Aside from the visceral thrills and chills generated by these murder scenes the film is pretty much a misfire. The characters are all uninvolving ciphers. It's not much of a mystery, either; most of the red herrings offered up by the plot are plainly obvious for what they are. As mentioned, an inordinate amount of time is spent following Bruno as he wanders about the villa, checking this room and that - scenes devoid of dialog but accompanied by repetitious theme music that quickly becomes annoying. In one way the dearth of dialog is a good thing... The English dubbing job is poor, featuring ludicrous translations ("You're a female!";"I am not a female child!" etc.) that might be funny in a Godzilla movie, but not one about a sadistic serial killer. At times it seems evident that the translators weren't even looking at a copy of the script - how else can one explain the scene in which Bruno chides Katia over her fear of a spider, telling her with a straight face that the bug isn't even a spider, but a cockroach... at the very moment we're shown a close-up shot of (yep) a SPIDER. Huh???

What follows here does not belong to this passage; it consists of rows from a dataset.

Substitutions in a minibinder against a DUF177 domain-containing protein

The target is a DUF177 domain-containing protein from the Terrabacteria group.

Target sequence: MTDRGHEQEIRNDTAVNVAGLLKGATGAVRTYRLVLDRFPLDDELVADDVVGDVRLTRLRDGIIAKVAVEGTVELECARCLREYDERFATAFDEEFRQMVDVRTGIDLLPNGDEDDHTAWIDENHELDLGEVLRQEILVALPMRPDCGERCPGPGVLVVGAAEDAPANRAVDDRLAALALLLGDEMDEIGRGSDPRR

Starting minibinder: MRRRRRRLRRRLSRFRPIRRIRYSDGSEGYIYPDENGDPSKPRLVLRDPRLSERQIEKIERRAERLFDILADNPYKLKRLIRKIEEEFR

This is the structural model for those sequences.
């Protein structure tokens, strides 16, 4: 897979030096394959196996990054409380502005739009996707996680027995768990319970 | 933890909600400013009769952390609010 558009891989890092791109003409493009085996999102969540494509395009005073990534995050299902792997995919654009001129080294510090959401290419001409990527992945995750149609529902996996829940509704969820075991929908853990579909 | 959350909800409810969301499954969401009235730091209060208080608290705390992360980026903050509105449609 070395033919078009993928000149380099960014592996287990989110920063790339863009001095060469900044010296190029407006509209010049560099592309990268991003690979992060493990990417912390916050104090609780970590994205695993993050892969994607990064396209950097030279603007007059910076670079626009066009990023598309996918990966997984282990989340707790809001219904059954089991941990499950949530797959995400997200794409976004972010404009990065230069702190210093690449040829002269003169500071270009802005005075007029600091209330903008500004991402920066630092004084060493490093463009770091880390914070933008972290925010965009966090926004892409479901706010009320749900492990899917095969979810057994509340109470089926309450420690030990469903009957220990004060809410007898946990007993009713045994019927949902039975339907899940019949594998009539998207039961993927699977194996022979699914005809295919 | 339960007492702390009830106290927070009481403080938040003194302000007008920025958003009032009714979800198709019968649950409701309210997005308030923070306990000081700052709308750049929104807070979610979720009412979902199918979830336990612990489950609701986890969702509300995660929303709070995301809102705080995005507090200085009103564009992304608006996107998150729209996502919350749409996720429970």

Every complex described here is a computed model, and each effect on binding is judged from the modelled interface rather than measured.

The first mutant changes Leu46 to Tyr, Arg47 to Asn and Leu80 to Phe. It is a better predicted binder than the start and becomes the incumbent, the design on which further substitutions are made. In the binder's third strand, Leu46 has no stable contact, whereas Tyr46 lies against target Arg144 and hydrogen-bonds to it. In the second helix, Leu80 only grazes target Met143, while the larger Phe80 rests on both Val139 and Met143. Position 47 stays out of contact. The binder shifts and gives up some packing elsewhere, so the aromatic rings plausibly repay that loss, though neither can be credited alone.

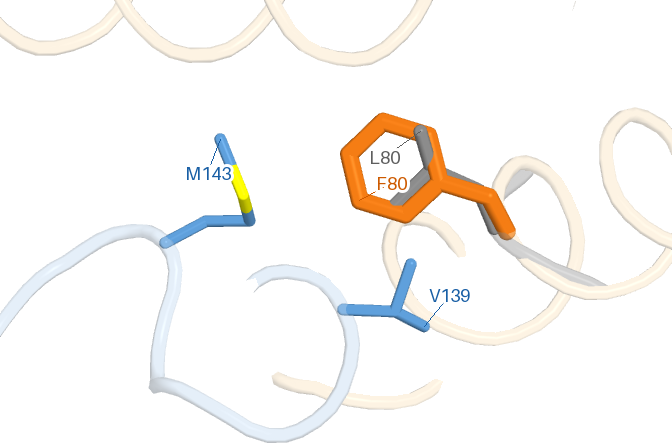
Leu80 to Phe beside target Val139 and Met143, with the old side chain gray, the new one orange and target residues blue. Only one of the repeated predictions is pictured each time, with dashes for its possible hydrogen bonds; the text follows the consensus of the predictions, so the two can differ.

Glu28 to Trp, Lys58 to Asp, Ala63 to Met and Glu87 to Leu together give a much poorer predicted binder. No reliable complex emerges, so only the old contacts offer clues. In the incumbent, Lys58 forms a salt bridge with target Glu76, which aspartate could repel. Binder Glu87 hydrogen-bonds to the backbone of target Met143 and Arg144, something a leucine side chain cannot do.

A Blade in the Dark has fans, no doubt appreciative of its effective, wince-inducing set-pieces. We love gialli, too - just not this one. We'd much rather watch Bava's supernatural splatterfest Demons (1985) for the umpteenth time than sit through this one again.

"Just a case of being a bit overwrought."
Sandra sums up the movie

Anchor Bay does a fine job with A Blade in the Dark considering it's a fairly obscure title here in America. The transfer is letterboxed and anamorphically enhanced for 16x9 TVs; as the film was originally shot in 16mm the picture is understandably on the grainy side. The Dolby mono audio track is serviceably clear. In addition to the theatrical trailer, a short (10 min.), interesting video interview with director Bava and screenwriter Sarchetti is included. (This is in Italian, with easily readable English subtitles. Do not watch this before viewing the film itself. It's chock full of spoilers, including the murderer's identity.)